Celeberrima, al contrario, l’Ave Maria per coro a quattro voci miste di Jacques Arcadelt, autore franco-fiammingo, nato a Liegi nei primi anni del Cinquecento, ma attivo per diversi anni in Italia, dove prestò servizio prima a Firenze e poi a Roma, nella Cappella Giulia e nella Cappella Sistina.
Pur avendo scritto molti pezzi sacri, il suo nome è legato alle raccolte di madrigali a tre e quattro voci, pubblicate a Venezia fra il 1539 ed il 1544, punto di riferimento imprescindibile per diverse generazioni di autori.
Abbastanza curiosa risulta la genesi dell’Ave Maria, emersa dal nulla nel 1842, grazie ad un oscuro compositore francese, Pierre-Louis-Philippe Dietsch, che inizialmente la propose come una sua scoperta.
In realtà Dietsch si avvalse della chanson a tre voci di Arcadelt Nous voyons que les hommes, alla quale aggiunse una quarta voce, cambiando in parte il ritmo e sostituendo il testo originale con le parole dell’Ave Maria.
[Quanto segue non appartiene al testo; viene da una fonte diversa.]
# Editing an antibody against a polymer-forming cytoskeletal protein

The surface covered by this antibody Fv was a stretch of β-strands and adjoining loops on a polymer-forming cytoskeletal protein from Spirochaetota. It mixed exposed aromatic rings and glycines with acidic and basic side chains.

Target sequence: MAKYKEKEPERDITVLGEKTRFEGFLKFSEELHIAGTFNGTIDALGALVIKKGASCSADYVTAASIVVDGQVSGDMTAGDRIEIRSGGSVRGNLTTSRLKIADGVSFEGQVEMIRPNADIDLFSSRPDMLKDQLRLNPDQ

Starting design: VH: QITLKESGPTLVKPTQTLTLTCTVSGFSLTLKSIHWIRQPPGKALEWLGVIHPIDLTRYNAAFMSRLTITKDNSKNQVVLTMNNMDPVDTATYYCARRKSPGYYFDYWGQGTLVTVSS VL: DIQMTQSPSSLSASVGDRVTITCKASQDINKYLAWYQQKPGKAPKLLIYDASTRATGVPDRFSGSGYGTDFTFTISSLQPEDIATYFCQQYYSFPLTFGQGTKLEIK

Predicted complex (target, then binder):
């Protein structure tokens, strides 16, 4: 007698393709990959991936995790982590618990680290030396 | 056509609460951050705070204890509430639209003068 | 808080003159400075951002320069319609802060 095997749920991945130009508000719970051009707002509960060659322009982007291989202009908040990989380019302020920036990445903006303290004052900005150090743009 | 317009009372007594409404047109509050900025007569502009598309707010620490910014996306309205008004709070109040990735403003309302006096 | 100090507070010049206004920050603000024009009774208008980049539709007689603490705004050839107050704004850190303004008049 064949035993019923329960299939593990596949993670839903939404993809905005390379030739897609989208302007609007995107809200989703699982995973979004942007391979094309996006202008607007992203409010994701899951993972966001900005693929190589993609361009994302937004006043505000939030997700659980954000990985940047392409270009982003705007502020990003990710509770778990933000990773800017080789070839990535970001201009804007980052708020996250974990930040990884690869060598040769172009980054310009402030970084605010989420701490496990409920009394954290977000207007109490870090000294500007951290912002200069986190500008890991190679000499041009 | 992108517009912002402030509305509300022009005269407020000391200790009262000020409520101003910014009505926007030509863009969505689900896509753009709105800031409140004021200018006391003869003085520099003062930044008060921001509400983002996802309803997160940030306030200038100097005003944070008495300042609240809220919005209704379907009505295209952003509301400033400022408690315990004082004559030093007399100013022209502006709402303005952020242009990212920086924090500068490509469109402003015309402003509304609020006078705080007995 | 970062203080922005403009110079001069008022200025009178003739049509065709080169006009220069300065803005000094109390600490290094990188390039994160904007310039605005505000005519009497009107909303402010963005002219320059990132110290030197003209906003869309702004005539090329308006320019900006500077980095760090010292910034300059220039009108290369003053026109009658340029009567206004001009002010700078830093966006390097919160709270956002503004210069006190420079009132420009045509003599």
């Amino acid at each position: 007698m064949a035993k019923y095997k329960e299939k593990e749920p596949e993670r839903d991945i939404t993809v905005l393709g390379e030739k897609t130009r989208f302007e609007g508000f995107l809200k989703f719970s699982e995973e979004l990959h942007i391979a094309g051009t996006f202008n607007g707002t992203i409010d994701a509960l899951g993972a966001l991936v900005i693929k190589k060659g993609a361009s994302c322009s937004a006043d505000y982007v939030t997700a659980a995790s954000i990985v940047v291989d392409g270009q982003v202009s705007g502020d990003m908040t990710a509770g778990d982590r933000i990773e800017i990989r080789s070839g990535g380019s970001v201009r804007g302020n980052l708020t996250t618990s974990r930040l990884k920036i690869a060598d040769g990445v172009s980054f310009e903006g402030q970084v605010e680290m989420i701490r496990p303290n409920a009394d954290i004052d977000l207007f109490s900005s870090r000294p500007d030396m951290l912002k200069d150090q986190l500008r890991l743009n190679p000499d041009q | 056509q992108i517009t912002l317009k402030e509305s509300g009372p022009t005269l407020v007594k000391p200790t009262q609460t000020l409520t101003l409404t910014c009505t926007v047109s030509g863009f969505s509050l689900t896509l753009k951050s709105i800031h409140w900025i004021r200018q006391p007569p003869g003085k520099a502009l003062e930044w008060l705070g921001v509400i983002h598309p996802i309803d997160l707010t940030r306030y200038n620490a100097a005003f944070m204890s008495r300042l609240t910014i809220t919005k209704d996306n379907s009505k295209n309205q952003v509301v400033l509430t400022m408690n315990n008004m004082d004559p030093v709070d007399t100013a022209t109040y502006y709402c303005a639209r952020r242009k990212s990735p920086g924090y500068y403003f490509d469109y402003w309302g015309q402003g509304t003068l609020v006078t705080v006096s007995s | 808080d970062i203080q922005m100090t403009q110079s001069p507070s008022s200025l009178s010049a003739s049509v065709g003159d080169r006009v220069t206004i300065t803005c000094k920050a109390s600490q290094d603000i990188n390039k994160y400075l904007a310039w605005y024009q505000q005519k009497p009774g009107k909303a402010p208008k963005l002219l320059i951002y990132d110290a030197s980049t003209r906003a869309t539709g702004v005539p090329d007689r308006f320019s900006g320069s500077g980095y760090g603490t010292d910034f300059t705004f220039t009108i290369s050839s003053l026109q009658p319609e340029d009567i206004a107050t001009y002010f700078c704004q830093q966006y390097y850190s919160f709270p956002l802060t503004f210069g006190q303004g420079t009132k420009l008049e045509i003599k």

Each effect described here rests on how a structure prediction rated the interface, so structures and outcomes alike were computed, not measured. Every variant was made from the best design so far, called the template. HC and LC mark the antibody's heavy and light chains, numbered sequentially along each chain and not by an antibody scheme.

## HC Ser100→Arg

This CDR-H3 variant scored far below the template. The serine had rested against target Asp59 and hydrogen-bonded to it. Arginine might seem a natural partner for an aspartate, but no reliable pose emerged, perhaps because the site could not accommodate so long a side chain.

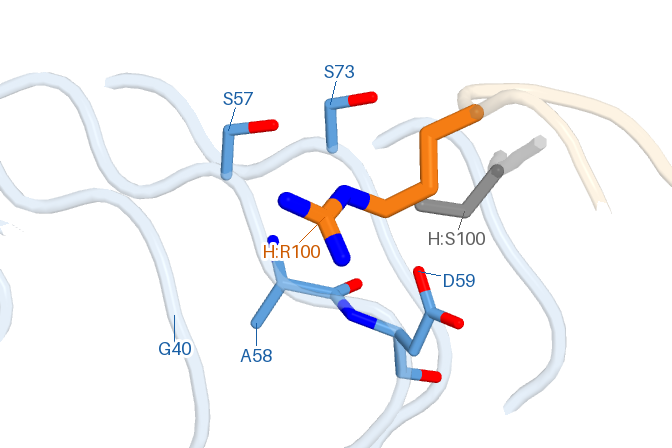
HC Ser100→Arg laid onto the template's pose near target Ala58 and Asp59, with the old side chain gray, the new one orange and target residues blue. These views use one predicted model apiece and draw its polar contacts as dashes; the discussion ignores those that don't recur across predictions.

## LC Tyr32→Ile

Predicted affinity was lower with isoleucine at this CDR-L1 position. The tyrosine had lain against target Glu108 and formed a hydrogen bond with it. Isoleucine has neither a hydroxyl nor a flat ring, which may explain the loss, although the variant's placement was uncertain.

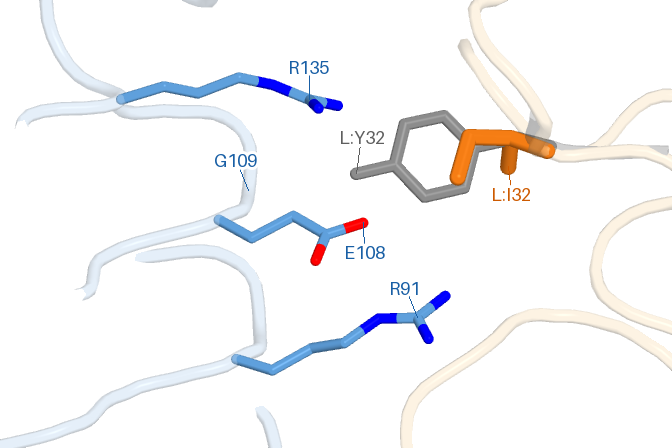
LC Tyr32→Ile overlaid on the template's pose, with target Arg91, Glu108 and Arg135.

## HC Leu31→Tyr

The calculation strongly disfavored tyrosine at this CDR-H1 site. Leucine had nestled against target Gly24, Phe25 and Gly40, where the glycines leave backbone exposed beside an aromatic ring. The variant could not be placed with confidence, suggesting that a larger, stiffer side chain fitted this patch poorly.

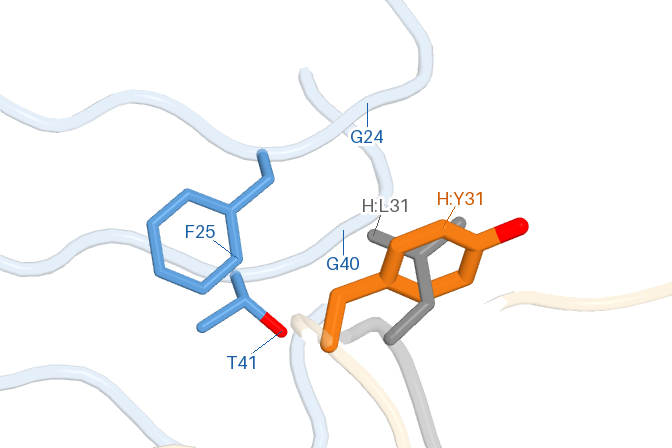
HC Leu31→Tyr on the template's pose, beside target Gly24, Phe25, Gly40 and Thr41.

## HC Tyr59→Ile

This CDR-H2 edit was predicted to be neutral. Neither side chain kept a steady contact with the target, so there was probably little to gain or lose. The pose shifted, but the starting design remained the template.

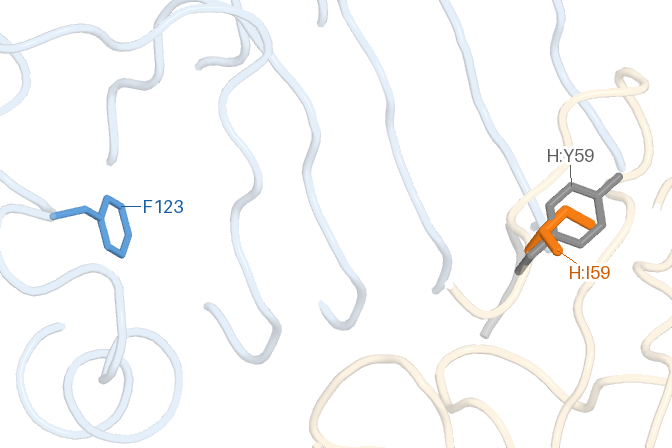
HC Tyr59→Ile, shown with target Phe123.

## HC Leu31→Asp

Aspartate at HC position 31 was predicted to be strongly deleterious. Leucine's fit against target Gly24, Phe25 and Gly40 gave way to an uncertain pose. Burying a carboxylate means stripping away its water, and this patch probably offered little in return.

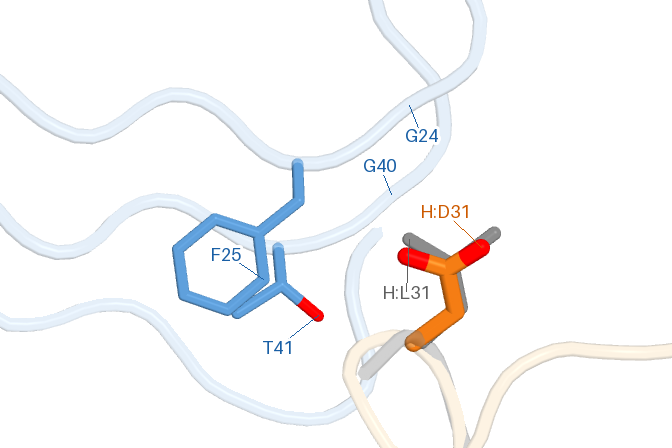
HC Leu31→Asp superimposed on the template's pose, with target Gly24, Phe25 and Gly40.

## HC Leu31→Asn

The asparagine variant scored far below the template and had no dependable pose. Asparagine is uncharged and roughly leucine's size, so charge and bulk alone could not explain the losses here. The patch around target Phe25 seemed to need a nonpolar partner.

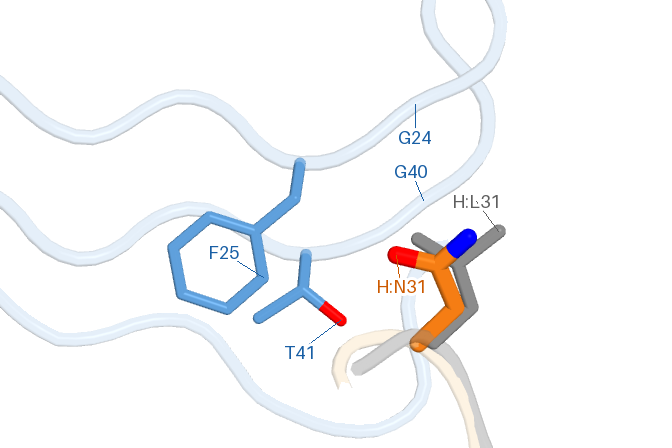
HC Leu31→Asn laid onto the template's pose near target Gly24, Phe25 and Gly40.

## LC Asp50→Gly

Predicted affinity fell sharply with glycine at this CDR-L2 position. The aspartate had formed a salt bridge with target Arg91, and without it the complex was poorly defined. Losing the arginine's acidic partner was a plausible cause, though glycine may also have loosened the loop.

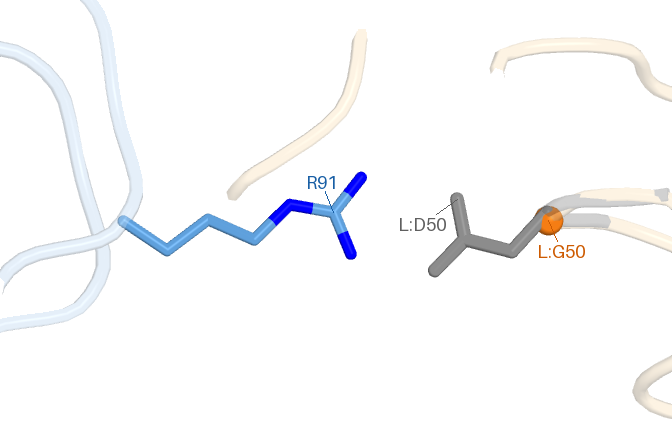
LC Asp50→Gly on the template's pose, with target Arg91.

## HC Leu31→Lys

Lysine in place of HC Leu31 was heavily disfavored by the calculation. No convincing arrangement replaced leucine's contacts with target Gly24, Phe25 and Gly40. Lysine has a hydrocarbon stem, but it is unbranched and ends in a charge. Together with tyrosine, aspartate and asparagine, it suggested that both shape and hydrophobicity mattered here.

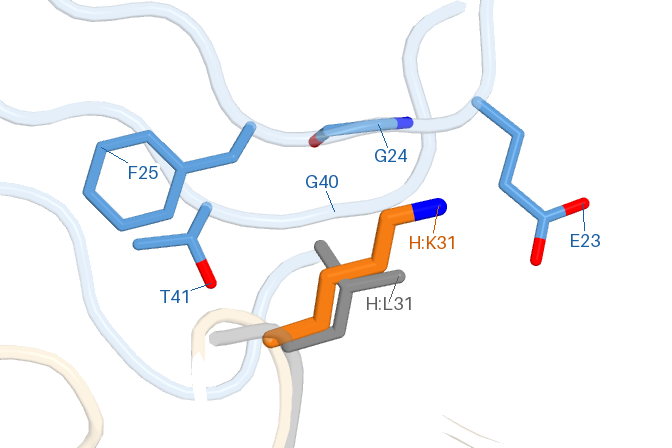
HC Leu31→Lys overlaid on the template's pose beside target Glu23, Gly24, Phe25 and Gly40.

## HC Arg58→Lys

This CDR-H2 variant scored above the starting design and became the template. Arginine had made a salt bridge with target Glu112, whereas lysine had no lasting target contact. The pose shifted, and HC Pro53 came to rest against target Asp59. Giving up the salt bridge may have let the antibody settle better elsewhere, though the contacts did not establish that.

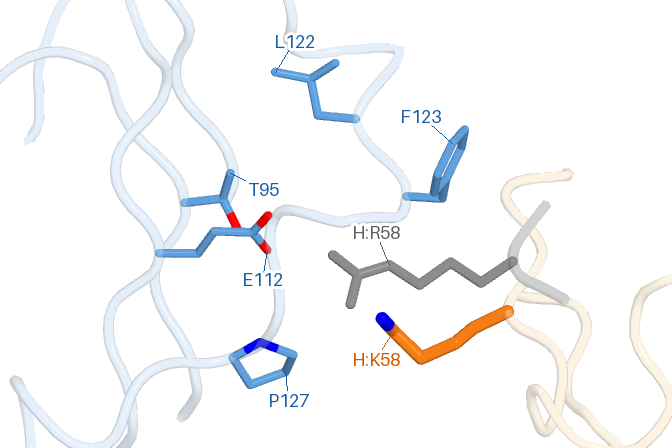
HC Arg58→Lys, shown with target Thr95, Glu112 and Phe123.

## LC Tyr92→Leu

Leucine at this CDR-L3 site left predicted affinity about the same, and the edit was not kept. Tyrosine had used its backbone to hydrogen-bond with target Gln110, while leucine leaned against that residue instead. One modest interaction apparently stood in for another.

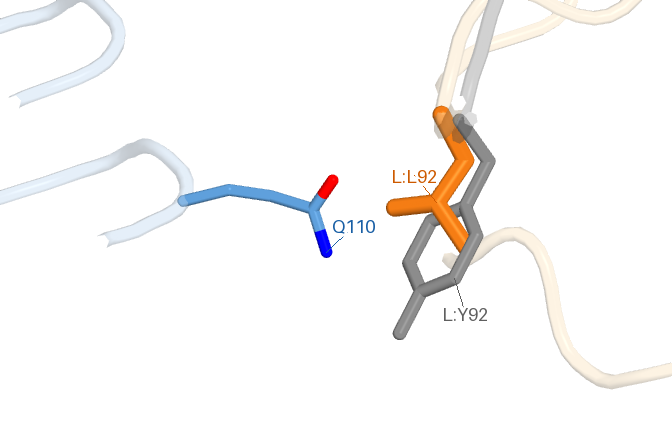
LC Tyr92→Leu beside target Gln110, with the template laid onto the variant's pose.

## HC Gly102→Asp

Il pezzo venne poi trascritto da Liszt nel 1862, per pianoforte e per organo, il che contribuì grandemente alla diffusione ed alla fama di una composizione, che oggi viene da molti considerata ancora di Arcadelt.
Ultimo autore in programma, Niccolò Jommelli (1714-1774), nato ad Aversa come Cimarosa, che studiò al Conservatorio di S. Onofrio a Porta Capuana con Francesco Durante, per poi passare al Conservatorio di S. Maria della Pietà de’ Turchini, sotto la guida di Francesco Feo, Nicola Fago, Francesco Mancini e Leonardo Leo.
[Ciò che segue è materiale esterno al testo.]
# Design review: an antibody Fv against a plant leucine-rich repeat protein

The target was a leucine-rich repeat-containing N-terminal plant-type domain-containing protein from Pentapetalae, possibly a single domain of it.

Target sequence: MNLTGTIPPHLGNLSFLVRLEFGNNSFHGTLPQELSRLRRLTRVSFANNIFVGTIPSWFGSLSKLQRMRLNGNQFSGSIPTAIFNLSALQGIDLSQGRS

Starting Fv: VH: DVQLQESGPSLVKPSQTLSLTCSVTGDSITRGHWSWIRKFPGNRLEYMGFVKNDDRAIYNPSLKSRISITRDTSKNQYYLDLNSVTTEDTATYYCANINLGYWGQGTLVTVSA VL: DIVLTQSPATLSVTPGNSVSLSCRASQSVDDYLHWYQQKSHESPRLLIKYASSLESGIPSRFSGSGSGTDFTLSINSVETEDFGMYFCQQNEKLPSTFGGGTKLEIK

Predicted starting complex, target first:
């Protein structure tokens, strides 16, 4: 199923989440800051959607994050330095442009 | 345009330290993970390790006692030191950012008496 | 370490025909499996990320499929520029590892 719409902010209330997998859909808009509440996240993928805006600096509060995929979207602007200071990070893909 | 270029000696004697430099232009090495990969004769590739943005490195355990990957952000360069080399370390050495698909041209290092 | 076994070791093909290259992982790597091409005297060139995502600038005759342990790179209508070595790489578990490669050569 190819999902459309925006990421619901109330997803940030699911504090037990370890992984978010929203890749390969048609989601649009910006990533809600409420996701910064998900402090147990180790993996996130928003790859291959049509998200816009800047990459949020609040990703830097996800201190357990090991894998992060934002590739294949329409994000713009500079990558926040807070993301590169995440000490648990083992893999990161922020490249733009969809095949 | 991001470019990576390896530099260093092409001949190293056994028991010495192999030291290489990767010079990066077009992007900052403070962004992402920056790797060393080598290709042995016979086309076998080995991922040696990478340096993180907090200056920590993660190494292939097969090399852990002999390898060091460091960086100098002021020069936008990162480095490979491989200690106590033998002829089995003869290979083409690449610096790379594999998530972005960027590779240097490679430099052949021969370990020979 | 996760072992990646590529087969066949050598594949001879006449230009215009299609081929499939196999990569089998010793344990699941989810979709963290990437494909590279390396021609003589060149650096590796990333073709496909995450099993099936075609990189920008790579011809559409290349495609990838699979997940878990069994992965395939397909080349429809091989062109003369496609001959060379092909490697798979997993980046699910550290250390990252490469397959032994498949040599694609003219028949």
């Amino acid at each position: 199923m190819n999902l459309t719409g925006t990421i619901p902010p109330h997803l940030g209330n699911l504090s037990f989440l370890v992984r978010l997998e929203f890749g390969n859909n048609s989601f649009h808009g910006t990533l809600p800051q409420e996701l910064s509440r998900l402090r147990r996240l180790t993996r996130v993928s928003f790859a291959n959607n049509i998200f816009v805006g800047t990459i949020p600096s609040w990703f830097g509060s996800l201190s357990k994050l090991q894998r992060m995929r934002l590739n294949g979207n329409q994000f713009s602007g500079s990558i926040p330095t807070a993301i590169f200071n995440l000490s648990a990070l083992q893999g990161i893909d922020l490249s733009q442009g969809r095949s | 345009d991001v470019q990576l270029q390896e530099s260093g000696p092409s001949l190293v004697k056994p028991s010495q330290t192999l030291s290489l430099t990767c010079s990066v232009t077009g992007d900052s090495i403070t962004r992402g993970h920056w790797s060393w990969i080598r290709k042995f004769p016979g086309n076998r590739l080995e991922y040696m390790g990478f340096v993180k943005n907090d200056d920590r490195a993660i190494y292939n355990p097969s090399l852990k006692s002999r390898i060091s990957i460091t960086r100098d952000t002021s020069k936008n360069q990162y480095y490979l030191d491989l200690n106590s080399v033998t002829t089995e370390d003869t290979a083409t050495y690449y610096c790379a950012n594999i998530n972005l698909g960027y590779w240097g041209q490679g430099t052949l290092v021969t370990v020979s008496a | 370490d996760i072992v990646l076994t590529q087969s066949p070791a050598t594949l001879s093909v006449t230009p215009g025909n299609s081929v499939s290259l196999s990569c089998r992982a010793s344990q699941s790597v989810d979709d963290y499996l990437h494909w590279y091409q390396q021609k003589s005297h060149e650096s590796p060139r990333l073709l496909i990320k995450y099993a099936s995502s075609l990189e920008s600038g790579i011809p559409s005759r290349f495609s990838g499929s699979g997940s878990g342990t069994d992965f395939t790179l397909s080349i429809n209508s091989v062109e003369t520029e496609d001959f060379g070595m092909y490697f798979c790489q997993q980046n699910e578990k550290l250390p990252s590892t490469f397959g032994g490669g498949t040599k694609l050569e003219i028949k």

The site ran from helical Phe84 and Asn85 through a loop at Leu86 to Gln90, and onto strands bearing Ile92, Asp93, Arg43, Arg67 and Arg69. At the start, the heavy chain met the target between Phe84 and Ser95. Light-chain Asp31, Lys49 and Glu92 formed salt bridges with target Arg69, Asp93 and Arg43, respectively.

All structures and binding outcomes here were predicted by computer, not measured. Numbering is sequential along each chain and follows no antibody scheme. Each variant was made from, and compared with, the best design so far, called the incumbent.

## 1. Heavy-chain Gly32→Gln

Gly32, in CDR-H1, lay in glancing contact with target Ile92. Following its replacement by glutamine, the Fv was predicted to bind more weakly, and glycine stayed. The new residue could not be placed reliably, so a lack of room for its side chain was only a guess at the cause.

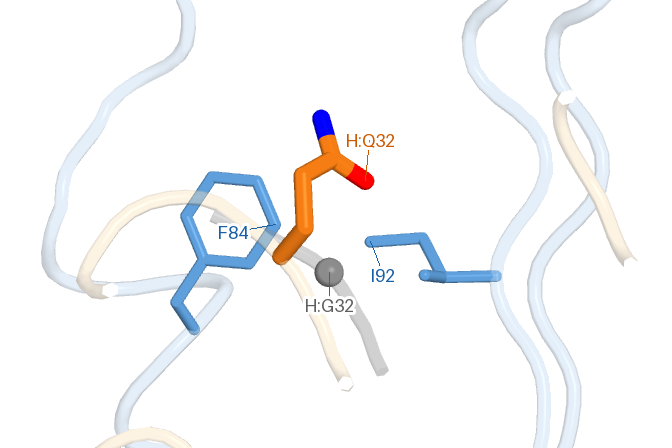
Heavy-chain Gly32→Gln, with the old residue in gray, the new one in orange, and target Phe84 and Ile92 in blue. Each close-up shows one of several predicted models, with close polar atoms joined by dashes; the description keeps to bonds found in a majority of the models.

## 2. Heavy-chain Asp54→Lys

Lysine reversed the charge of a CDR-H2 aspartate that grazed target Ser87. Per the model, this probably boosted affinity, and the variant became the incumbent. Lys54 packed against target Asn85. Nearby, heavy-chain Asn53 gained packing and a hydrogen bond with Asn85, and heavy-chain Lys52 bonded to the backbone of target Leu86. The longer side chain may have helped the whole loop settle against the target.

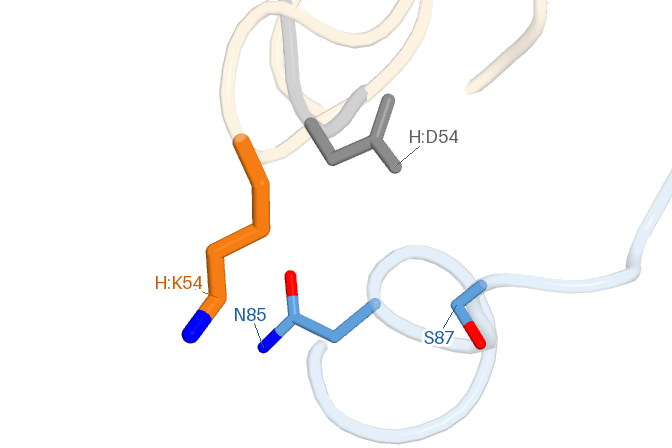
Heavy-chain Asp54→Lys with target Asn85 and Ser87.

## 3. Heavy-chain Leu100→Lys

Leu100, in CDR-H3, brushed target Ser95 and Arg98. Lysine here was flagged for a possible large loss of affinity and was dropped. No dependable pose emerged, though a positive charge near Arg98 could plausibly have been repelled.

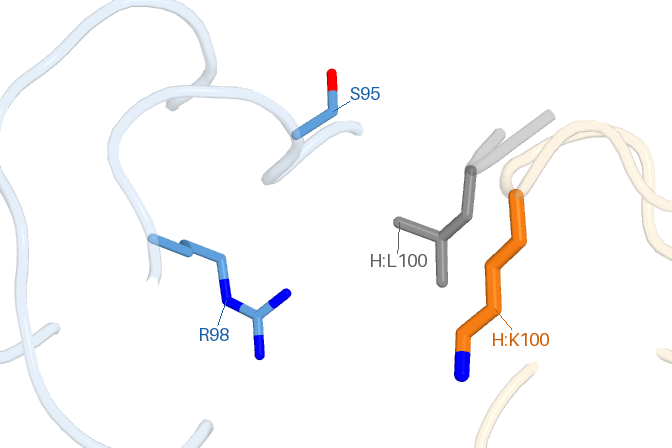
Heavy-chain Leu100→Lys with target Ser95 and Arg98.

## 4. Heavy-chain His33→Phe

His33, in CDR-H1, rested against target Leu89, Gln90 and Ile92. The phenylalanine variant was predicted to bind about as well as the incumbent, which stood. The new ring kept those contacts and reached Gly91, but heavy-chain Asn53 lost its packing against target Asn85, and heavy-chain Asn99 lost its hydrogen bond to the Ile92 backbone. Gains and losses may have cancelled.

Fu attivo in varie parti d’Italia, prima di spostarsi a Stoccarda, dove rimase per ben quindici anni e, oltre alle numerose opere serie, che gli diedero una notevole notorietà, compose un discreto numero di pezzi sacri, fra i quali il Veni Creator Spiritus, per soprano solo, coro archi e organo (1751), negli anni trascorsi a Roma come maestro di cappella della Basilica di S. Pietro.
Riguardo agli interpreti, l’Ensemble Vocale e Strumentale Axia, diretto da Andrea Guerrini, ha confermato di essere una realtà corale consolidata, contraddistinta da una notevole compattezza, abbinata alla costante ricerca di particolari e sfumature, e alla versatilità indispensabile per affrontare bene un repertorio quanto mai vasto e complesso.
In questo di grande aiuto si è rivelato l’apporto di Daniele Baione e Filippo Dell’Arciprete (violini), Gerardina Rainone (viola) e Fabio Centurione (violoncello), che da qualche tempo affiancano la compagine, aggiungendosi a Giuseppe Ganzerli, organista storico dell’Ensemble.
Molto buona anche la prova del soprano Ilaria Iaquinta, che ha messo in evidenza tutte le sue doti vocali, in particolare nel complesso e difficile brano di Jommelli.
Pubblico numerosissimo e abbastanza composto, che ha mostrato di gradire un repertorio di ascolto non facilissimo, ed è stato gratificato nella parte conclusiva del concerto, rivolta ad alcuni dei canti più famosi della tradizione natalizia.
In conclusione un appuntamento che consolida il prestigio di una rassegna nata solo lo scorso anno, confermando le forti potenzialità di un bacino d’utenza, legato ad un quartiere come il Vomero, che si sta ritagliando progressivamente spazi prestigiosi nell’ambito della musica di qualità.